颇有艺术才华的宋徽宗皇帝,复古情结浓厚。他在位时的北宋,雅乐传承已有两千年了,尽管当时是经典“讹缪残厥”,无所据依(《宋史·乐志》),但是对雅乐的向往仍然时时让宋徽宗耿于心怀。北宋崇宁年间(1102年),有一位懂得雅乐,隐居西蜀已年近九旬的魏汉津,被推荐到朝廷帮助制定雅乐。魏氏主张用“黄帝之法”,“以身为度”。就是用皇帝手指的长度来确定律管的长度,以便铸造乐器,成就雅乐。当时朝臣都非议魏氏之说很蠢,很可笑,可是宋徽宗却相信,希望此举能够实现上古所传“乐成而凤凰至乎”。当然最后雅乐奏响,却并没有凤凰飞来。
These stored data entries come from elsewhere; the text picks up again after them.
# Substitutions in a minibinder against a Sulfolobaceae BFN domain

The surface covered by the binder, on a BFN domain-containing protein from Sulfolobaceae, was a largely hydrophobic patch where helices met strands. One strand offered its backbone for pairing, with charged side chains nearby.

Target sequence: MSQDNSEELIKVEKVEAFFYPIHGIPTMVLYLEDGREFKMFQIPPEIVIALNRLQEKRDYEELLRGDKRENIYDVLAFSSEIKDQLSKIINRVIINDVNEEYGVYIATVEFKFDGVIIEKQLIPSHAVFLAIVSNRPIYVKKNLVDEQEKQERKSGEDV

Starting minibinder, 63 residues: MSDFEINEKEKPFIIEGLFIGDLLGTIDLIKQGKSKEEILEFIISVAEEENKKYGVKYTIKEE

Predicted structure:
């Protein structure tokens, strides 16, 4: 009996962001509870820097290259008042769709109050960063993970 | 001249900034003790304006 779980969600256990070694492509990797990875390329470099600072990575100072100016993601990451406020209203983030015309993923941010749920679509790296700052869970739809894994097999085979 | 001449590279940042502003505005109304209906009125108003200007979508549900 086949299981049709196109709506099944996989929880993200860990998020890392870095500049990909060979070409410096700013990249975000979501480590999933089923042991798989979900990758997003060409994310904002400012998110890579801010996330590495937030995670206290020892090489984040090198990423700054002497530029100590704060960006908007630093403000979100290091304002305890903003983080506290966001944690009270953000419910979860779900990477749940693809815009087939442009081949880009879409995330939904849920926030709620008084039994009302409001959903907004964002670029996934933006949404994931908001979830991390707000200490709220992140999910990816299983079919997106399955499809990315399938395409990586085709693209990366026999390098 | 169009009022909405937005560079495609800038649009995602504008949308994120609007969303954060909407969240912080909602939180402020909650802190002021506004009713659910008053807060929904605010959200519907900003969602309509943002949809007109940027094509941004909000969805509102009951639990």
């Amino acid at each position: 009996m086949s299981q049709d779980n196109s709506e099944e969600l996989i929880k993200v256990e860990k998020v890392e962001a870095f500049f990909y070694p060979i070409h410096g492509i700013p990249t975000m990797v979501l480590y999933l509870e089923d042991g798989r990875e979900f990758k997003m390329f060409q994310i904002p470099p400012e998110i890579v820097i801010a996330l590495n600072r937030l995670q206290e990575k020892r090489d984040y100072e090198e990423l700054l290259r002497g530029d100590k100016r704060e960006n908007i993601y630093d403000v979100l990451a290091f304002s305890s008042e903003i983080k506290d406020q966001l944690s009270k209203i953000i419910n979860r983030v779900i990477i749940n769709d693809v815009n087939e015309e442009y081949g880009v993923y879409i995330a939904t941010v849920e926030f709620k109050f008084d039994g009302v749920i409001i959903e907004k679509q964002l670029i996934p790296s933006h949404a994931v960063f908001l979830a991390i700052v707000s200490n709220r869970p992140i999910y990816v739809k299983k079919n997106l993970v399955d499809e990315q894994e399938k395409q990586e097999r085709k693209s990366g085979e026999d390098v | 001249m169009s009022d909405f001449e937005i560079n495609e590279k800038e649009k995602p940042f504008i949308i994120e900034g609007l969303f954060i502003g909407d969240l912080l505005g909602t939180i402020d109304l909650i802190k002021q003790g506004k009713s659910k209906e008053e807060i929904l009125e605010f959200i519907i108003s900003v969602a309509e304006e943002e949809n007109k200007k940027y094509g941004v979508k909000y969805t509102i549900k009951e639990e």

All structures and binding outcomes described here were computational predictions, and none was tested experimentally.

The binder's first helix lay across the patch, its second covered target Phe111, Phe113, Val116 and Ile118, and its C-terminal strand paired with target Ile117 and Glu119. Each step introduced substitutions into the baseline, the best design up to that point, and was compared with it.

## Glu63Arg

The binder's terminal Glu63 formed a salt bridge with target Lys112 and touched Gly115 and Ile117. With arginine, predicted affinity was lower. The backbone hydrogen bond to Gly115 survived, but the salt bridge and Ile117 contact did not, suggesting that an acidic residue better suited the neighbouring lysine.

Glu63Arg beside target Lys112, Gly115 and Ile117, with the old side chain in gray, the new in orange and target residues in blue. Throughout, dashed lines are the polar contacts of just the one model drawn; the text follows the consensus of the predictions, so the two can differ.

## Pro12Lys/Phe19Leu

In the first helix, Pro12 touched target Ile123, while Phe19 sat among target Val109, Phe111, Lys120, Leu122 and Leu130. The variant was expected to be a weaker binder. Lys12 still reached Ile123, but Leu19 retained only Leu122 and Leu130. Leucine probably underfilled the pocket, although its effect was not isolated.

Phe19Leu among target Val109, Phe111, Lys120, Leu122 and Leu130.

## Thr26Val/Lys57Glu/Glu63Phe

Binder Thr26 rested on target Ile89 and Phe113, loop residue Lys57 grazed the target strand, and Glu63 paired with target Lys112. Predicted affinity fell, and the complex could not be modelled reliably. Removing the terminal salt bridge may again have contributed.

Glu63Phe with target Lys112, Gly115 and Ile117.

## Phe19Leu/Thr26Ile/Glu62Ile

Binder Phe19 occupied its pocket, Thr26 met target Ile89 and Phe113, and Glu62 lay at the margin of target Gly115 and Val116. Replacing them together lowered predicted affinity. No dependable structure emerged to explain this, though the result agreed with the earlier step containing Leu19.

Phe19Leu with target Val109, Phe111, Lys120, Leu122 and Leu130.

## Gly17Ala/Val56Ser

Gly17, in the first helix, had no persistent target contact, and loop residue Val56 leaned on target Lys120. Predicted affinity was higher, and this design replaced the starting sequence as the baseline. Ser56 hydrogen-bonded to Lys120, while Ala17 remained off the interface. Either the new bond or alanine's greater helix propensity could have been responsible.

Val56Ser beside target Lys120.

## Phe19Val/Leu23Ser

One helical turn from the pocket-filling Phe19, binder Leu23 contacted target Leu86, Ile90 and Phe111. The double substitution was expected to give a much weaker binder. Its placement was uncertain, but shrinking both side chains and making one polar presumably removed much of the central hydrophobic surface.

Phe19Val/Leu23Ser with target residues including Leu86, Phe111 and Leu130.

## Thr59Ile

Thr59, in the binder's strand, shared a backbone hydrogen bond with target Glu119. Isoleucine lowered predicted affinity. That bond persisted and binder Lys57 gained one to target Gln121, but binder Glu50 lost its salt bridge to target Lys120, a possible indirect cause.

为什么雅乐奏响而凤凰没有飞来呢?宋徽宗就为此苦思良久,终于有一天他想明白了,告诉左右,是因为在比附他的手指时,没有认真把握尺度。因为皇帝的身体是不能碰的,测量者没能精确量度,尺度不准,制定的乐律也不标准,因此凤凰就不会飞来。宋徽宗如此执著,恪守雅乐传统(尽管很多时候无从考证的传统也只是传说了),甚至到了一种迷信的程度,但是从中仍然反映了古代帝王对传统文化的守望与继承的心态。
祭祀是雅乐最能派用的场合,宋代皇帝每当郊庙祭祀时,夜半三更就御驾出城,来到几里之外的祭坛,沐浴更衣,肃穆敬仰。祭祀前,由歌者、舞人和乐工组成的庞大队伍,默然有序,只听轻风环佩之声,不闻人声的喧哗(《东京梦华录》)。即便是在半壁江山的南宋朝廷,祭祀雅乐仍然铿锵执著地唱着:
在国南方,时维就阳。以祈帝祉,式致民康。
豆笾鼎俎,金石丝簧。礼行乐奏,皇祚无疆。(《宋史·乐志》)
中国古代雅乐的传承力量,从外在现象看,是依靠帝王权利意志和政治意识形态的动力。雅乐历久弥坚的核心价值之一,就是和谐、自然、恭敬、秩序。与祖宗和谐,与天地和谐,与社会和谐,与人和谐。雅乐所代表的中国古代价值观,对于今天和谐社会之理念,仍然具有参考价值。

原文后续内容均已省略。